商少瀾臉一紅,卻嘴硬的道:“三哥要做個假和尚,還管着弟弟我逍遙快活?”
商少行挑眉,沒好意思說他現在已經不是“假和尚”了。想到紅繡的種種媚態,他發現自己又有興起之意,連忙將注意力放在其他事上。
不多時。紅繡便聞訊趕來,三人如來時那般,商少行與商少瀾同乘一車,紅繡那輛灰撲撲的小馬車跟在後頭。一行快馬加鞭的回了城,到了張王直大街的時候,將商少瀾放下了車。
“三哥,嫂嫂,多謝你們今日的款待了。”
“自家兄弟,何須外道?快去吧,記着早些回府。”商少行語氣中滿是對兄弟的寵愛。
“知道了。”商少瀾對紅繡拱拱手,這才轉身離去。而紅繡與商少行則改乘一車,一路往商府疾奔而去。
入府,到了正院的正廳門前,紅繡道:“修遠,我進去瞧瞧三殿下爲何而來,你先回繡中園去吧。”

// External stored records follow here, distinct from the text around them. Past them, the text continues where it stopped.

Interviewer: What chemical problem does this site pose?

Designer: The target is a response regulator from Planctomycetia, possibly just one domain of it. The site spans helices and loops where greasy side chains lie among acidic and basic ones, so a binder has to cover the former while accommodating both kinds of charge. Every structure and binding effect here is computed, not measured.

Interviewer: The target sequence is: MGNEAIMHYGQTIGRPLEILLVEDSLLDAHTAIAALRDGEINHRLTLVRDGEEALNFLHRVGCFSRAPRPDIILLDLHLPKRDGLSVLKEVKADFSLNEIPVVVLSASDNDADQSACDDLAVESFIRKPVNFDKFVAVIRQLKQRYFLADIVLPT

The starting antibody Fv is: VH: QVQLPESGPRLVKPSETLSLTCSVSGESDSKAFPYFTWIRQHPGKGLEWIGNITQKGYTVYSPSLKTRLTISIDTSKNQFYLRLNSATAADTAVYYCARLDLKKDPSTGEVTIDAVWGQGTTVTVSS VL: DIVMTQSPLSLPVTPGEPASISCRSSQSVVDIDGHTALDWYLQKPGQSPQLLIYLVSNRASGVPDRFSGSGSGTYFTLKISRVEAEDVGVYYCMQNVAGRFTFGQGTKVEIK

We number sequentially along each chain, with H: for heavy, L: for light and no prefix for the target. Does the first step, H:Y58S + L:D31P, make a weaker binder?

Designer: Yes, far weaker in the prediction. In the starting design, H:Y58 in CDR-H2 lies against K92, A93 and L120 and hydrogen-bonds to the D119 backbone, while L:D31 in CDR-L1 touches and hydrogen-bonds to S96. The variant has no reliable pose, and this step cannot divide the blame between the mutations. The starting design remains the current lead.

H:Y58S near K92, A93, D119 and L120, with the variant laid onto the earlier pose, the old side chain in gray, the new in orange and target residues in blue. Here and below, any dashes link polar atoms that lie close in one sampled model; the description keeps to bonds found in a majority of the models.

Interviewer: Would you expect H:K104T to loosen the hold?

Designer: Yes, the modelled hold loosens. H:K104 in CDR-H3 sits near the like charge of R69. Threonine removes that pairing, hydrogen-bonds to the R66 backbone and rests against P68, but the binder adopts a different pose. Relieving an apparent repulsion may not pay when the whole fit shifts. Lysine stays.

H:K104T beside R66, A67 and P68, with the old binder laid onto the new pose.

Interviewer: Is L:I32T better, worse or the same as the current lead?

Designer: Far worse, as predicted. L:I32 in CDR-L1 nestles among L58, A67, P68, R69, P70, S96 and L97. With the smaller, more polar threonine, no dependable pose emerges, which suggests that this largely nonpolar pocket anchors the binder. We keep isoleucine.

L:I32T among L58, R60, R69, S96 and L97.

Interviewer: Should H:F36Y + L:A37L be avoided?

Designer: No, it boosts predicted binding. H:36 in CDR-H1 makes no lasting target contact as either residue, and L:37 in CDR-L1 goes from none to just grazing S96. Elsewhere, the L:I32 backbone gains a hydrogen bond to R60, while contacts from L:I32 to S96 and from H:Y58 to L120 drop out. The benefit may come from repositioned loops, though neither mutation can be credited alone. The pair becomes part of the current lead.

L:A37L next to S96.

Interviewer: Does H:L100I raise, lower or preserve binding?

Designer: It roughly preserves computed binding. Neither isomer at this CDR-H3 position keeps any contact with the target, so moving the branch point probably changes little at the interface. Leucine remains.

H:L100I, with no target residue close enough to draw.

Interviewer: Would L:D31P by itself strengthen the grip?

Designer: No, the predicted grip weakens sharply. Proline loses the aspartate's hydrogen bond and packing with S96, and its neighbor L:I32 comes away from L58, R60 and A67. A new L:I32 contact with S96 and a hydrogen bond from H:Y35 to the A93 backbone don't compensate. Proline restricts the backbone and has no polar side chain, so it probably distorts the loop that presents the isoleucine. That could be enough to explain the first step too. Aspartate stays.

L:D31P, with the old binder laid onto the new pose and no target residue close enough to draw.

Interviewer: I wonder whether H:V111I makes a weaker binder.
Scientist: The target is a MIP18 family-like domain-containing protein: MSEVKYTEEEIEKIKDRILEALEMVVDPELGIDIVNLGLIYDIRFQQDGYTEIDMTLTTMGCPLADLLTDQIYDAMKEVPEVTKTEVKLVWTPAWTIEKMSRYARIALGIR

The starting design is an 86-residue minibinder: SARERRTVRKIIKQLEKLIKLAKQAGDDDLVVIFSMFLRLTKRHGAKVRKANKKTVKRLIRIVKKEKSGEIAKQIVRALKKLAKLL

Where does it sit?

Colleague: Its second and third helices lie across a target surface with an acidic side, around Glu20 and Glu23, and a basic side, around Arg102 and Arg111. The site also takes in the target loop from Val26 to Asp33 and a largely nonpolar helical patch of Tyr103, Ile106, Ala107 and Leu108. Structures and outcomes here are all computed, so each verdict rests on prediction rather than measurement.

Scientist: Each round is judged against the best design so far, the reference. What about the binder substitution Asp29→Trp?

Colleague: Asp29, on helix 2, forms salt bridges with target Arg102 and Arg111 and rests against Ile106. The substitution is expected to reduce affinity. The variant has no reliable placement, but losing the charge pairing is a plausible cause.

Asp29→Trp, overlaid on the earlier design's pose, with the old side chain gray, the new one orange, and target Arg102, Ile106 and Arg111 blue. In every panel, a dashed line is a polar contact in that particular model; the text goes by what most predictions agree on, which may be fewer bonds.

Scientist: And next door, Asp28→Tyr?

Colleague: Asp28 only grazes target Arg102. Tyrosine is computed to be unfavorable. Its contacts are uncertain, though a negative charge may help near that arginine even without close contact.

商少行本來是想跟着紅繡一同進去,會一會三皇子的。可如今既然紅繡這麼說,她必定有自己的考量,他也不便強求爲難了她,只是點頭,道:
“仔細一些,有什麼事兒咱們回頭再商議。”
“好。”紅繡擡手,幫商少行理了理斗篷,又輕柔的爲他拂落肩頭零星的雪片,溫柔的道:“別擔心,我與三殿下也算是相熟,他的脾氣,我大約抓得住,若是真有什麼需要決斷的事,我回去會與你說的。”
“嗯,我知道你聰慧,我不擔心。”
若不是有下人瞧着,商少行真的很想抱一抱紅繡。只是光天化日之下,又不是在繡中園裡,他不能做這樣逾矩的事情人閒話。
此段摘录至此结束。